One direct place where winning in 2007 helped in 2008 was the "Wins for Kids" program, under which manager Clint Hurdle and his wife, Karla, donate $100 for each of the club's victories and urge fans to do the same to benefit Children's Hospital and the Prader-Willi Syndrome Association. The club didn't win nearly as many games in 2008, but "Wins for Kids" generated twice as much revenue as in the past.
"People can donate $1 to infinity," Kellogg said. "But the biggest move this year was we had a DVD called "21 Days," [produced by FSN Rocky Mountain to detail the run to the 2007 pennant]. If people donated $25 or more, they got a free DVD. People really responded to that, and the DVD was what really drove the program this year."
Another program that saw an increase was the Clint Hurdle/Colorado Rockies Charity Fund Golf Tournament, which had more than 225 participants, Kellogg said.
Kellogg credited the players with helping make the community effort possible.

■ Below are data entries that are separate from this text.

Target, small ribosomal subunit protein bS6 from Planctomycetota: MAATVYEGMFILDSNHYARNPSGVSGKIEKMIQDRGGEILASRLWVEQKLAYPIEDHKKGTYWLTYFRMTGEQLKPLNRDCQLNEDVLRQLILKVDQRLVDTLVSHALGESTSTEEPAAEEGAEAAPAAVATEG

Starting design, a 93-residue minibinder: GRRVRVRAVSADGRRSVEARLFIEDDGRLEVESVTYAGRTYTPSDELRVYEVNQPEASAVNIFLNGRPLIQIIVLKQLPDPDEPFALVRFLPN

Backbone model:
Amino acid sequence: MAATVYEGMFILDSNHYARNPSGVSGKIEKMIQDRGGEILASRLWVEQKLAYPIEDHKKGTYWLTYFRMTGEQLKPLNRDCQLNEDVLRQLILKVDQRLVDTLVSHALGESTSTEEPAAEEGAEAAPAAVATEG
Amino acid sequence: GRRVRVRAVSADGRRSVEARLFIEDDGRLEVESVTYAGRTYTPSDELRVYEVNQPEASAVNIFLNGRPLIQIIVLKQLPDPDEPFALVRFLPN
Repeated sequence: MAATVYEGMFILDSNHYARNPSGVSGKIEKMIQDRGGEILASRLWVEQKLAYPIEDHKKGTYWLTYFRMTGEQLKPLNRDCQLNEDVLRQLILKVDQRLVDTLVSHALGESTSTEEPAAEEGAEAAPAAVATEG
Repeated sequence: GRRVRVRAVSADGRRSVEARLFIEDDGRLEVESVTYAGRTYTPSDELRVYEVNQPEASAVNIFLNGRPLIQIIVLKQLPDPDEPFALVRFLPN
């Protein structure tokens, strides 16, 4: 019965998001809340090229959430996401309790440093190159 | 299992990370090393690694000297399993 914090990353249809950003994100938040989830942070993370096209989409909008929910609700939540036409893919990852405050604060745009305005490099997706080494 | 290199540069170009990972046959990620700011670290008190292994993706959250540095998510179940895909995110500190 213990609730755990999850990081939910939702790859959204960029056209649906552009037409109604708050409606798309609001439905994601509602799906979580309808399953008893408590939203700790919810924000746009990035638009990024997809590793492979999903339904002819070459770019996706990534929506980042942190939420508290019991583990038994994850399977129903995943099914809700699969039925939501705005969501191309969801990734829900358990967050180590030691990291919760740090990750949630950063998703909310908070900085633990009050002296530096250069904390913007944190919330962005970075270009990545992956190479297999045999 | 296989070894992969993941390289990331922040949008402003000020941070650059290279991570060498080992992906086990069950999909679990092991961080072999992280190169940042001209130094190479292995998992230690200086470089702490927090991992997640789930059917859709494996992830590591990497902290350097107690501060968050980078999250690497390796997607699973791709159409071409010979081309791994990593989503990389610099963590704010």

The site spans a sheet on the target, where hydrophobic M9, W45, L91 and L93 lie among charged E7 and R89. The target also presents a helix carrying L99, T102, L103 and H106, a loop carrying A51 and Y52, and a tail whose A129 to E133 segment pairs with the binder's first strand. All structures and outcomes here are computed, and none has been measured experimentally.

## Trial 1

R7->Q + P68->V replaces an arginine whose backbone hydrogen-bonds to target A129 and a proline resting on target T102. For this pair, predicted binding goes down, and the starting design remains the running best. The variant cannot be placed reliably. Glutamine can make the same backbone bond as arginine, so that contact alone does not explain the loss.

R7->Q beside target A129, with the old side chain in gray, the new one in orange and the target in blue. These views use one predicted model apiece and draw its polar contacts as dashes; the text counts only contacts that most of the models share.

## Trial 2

Pitcher Jeff Francis was recognized as the Rockies' recipient of the Roberto Clemente Award for sportsmanship, community involvement and contribution to the team. He and his wife, Allison, purchased recycling bins for Coors Field, made visits to Children's Hospitals, and reached out in many ways, public and private. Francis taught pitching fundamentals to children at Boys & Girls Clubs.
"Jeff and Allison set the bar for people in general, and you can add baseball players to that," Kellogg said. "They understand their role, but if Jeff wasn't a baseball player, he and Allison would still be involved in the community. Jeff understands that as a Major League pitcher, he can help people. He is so great and gracious."
Kellogg added that the Rockies are deep in terms of players willing to extend their reach beyond the baseball field.
Part of that is simply the players themselves, and part of it is how the Rockies operate, Kellogg said.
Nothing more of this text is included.